[Stored items]
━━━━━━━━━━━━━━━━━━━━━━━━━━━━━━
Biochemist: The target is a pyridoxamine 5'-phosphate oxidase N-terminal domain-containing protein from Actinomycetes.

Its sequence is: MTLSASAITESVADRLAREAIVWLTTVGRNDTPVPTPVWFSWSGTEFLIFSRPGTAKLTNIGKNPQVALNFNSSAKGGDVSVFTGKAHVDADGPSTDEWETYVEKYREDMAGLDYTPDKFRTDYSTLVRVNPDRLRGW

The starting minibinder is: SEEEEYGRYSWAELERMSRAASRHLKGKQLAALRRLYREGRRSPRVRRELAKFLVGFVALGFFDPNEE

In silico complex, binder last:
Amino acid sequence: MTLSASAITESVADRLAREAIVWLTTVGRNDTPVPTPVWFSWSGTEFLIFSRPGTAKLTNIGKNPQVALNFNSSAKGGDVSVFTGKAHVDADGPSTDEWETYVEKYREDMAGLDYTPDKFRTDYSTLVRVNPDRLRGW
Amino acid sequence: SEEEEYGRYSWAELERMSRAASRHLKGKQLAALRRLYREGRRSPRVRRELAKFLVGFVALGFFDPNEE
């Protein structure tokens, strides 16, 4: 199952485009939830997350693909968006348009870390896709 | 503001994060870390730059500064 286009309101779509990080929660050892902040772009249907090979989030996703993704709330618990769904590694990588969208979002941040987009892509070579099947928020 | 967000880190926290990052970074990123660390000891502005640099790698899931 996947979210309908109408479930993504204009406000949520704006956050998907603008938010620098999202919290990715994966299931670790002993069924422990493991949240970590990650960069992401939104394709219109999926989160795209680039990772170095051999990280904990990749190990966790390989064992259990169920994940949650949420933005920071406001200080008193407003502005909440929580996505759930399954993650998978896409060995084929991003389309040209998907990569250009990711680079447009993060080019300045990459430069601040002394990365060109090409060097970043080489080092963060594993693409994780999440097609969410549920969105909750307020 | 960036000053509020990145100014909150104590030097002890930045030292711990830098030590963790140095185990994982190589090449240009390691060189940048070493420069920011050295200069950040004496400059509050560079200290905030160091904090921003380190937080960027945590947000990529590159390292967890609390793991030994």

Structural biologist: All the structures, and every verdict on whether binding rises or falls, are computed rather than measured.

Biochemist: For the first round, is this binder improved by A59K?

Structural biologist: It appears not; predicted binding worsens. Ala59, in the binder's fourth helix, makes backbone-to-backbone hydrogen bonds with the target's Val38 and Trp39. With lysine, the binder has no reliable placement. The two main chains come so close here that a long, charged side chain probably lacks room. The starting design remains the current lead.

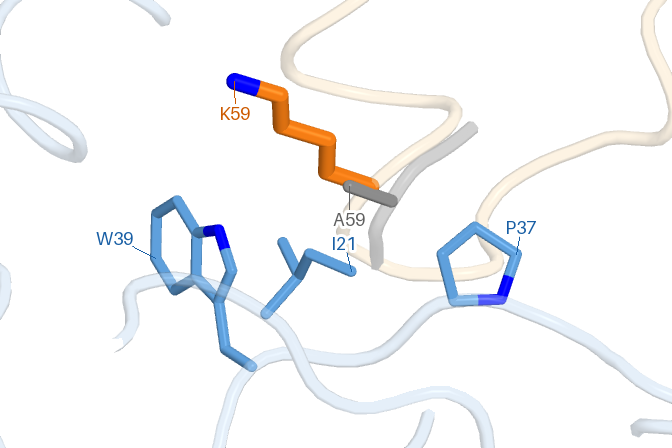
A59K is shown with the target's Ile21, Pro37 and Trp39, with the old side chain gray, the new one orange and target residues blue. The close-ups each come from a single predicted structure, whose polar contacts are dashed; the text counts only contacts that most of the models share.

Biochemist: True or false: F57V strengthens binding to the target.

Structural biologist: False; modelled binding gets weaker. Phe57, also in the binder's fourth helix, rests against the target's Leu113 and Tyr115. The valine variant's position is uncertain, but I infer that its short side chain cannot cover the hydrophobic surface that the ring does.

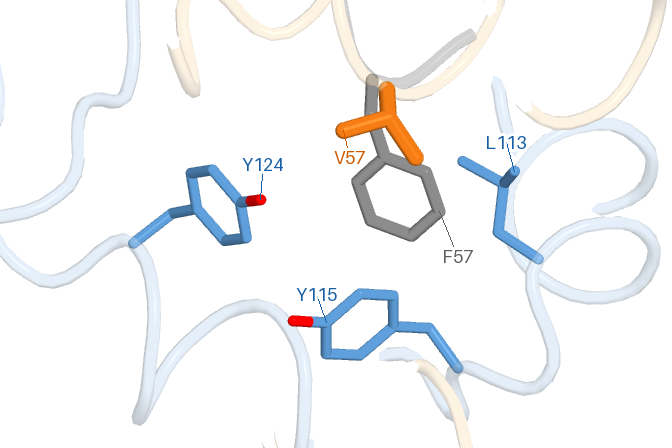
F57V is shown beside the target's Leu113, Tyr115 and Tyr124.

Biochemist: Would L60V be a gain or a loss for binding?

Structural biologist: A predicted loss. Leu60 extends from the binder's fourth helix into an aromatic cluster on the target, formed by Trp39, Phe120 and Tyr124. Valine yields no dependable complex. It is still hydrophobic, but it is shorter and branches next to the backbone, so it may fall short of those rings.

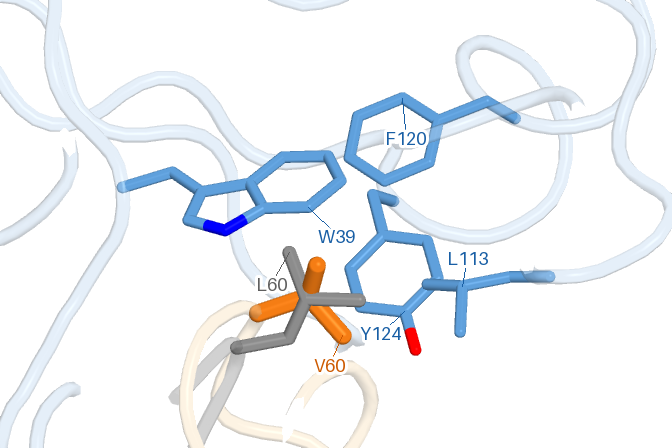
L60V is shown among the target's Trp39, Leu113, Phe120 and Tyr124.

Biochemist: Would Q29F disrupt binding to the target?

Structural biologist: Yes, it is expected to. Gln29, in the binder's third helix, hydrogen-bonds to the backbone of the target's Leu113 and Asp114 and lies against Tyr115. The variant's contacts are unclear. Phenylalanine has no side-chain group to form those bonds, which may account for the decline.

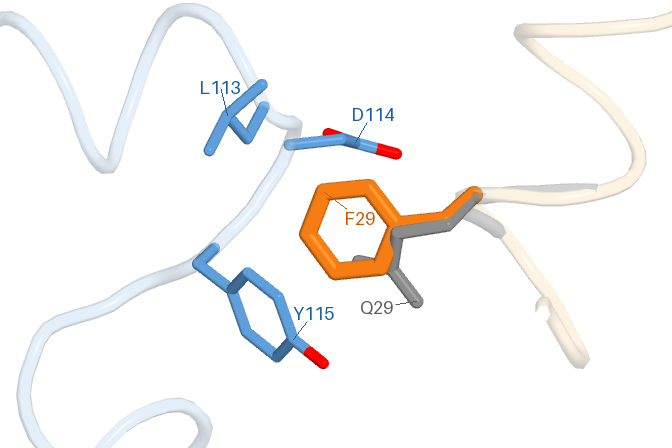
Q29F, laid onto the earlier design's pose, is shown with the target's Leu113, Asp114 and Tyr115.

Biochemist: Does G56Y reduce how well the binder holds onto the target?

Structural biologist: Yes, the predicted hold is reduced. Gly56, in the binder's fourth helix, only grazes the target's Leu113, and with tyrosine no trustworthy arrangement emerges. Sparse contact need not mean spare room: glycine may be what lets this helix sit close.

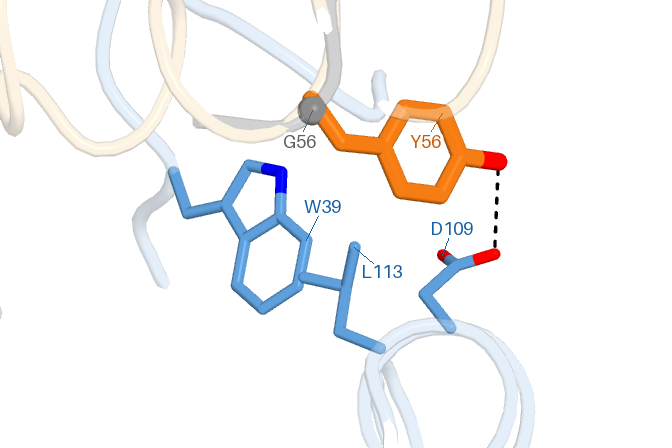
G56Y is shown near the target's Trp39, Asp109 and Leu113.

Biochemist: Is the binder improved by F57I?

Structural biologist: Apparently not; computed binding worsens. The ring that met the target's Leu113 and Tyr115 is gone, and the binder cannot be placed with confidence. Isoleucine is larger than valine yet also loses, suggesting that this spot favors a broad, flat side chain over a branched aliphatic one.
━━━━━━━━━━━━━━━━━━━━━━━━━━━━━━
What you should do:
Copy out each line of the records where the word "Amino" appears.

Answer area:
Amino acid sequence: MTLSASAITESVADRLAREAIVWLTTVGRNDTPVPTPVWFSWSGTEFLIFSRPGTAKLTNIGKNPQVALNFNSSAKGGDVSVFTGKAHVDADGPSTDEWETYVEKYREDMAGLDYTPDKFRTDYSTLVRVNPDRLRGW
Amino acid sequence: SEEEEYGRYSWAELERMSRAASRHLKGKQLAALRRLYREGRRSPRVRRELAKFLVGFVALGFFDPNEE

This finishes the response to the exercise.